§ TASK GOAL: In the entries below, repeat only the lines between those holding "Arginine 50 and" and "Engineer: What happens with threonine", inclusive. Leave pictures out.

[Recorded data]

>>>>>

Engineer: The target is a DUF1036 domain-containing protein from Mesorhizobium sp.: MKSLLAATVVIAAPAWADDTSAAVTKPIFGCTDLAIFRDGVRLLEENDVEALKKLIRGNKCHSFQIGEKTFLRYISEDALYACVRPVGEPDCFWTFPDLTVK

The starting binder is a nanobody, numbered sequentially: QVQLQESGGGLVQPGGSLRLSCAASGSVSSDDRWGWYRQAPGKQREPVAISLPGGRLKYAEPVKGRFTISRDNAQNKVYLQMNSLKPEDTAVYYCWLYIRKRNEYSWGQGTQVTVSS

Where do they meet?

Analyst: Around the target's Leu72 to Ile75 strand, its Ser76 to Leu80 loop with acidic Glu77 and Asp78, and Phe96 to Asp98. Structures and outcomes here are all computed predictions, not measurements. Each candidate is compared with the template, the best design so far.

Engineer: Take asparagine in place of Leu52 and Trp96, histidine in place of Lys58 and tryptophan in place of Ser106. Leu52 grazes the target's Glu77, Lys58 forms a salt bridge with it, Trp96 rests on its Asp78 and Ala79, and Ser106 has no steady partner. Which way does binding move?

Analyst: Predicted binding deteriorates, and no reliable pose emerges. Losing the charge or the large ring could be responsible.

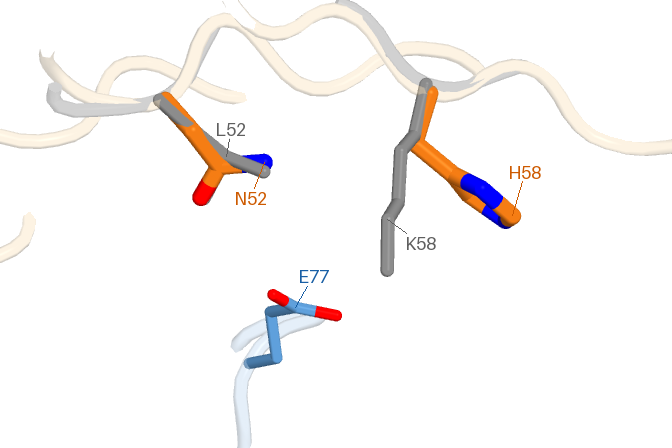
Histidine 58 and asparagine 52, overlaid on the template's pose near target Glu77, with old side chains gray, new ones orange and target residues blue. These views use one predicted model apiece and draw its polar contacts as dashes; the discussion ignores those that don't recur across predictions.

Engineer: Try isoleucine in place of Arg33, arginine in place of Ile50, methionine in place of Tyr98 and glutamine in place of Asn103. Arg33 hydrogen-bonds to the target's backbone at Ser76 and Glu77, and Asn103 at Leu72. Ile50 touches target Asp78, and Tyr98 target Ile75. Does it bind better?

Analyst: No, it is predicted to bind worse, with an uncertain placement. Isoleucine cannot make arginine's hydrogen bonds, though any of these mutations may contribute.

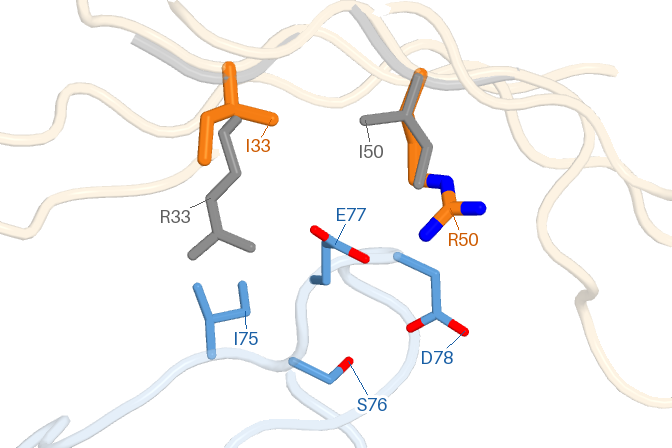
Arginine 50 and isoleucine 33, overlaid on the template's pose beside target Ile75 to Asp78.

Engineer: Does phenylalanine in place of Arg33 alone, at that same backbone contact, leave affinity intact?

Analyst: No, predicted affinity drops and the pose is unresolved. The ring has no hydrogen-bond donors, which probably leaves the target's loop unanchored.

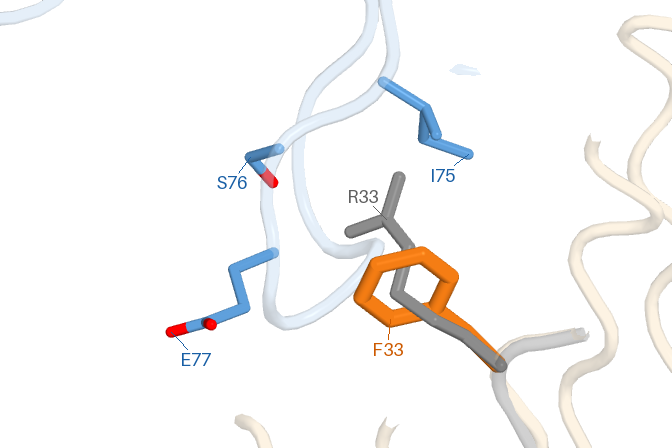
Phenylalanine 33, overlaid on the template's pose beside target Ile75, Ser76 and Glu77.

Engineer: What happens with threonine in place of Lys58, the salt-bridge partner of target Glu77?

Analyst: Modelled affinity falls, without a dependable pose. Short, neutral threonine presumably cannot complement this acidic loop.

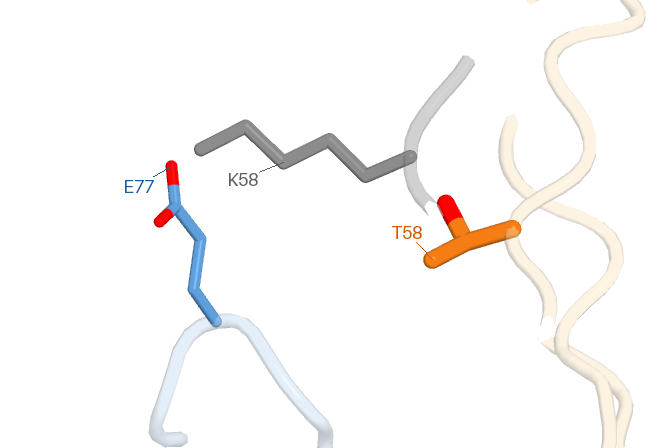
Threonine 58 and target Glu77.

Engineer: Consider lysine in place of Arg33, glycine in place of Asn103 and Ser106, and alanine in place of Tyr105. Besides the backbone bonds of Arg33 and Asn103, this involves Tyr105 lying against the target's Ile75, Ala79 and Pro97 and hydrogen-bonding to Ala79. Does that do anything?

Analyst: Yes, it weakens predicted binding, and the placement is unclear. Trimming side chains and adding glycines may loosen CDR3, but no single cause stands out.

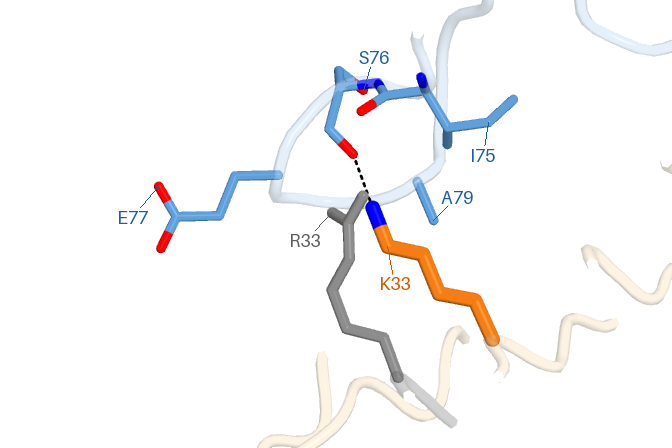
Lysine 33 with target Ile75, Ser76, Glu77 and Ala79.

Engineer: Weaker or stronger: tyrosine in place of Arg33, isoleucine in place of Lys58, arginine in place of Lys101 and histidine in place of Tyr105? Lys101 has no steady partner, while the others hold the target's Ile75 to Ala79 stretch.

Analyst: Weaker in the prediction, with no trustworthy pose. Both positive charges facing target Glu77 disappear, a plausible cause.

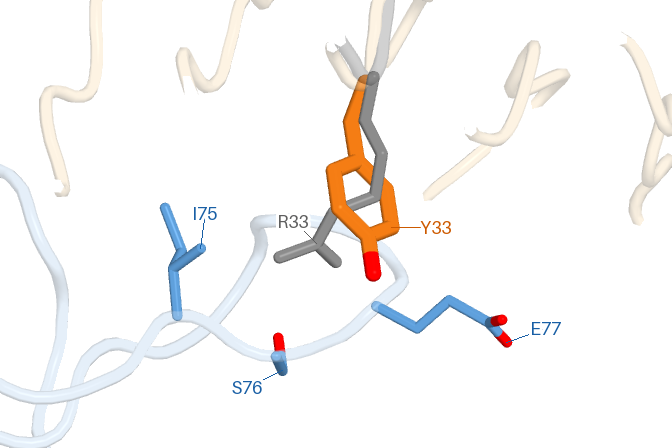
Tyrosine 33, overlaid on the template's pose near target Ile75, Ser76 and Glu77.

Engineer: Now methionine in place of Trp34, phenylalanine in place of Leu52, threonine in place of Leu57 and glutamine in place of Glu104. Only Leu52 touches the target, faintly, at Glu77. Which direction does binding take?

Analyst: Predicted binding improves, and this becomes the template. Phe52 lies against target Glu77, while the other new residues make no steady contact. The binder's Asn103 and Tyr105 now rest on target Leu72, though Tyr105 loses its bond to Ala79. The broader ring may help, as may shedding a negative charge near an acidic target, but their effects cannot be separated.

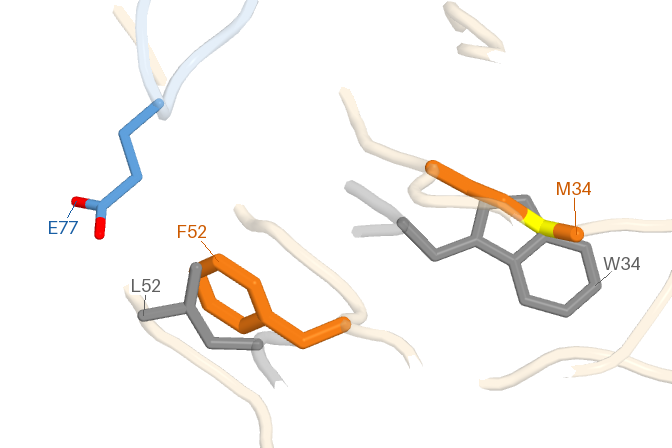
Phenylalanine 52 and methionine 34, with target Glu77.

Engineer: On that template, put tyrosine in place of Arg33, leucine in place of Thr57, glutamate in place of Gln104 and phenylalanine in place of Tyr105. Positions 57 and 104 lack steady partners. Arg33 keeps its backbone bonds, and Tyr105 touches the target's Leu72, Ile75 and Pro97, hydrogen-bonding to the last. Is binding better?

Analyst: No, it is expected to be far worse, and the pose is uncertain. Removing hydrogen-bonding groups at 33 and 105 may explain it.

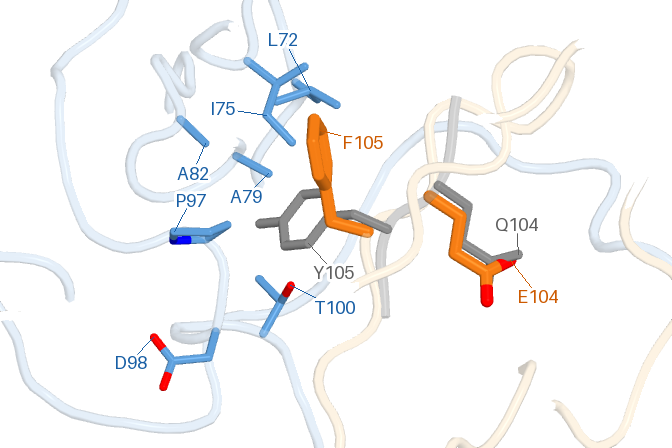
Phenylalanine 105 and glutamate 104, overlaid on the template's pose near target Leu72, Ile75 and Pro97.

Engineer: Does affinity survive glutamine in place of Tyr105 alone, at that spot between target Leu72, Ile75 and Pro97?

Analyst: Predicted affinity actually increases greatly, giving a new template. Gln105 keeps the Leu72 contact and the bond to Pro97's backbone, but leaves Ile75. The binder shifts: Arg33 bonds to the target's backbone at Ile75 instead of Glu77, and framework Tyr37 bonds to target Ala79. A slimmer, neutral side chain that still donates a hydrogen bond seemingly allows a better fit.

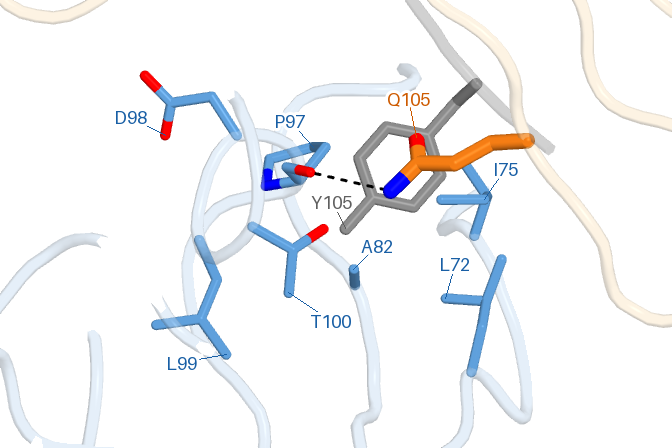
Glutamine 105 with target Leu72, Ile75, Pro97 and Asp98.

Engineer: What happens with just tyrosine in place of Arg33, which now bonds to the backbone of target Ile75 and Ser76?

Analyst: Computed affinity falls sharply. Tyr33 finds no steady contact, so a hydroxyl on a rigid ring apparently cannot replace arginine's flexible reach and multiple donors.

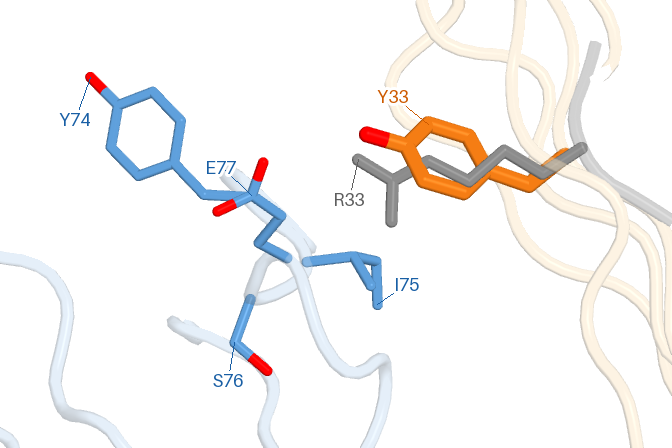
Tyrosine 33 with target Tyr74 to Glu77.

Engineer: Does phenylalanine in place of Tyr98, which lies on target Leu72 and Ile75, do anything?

<<<<<

§ ANSWER AREA:
Arginine 50 and isoleucine 33, overlaid on the template's pose beside target Ile75 to Asp78.

Engineer: Does phenylalanine in place of Arg33 alone, at that same backbone contact, leave affinity intact?

Analyst: No, predicted affinity drops and the pose is unresolved. The ring has no hydrogen-bond donors, which probably leaves the target's loop unanchored.

Phenylalanine 33, overlaid on the template's pose beside target Ile75, Ser76 and Glu77.

Engineer: What happens with threonine in place of Lys58, the salt-bridge partner of target Glu77?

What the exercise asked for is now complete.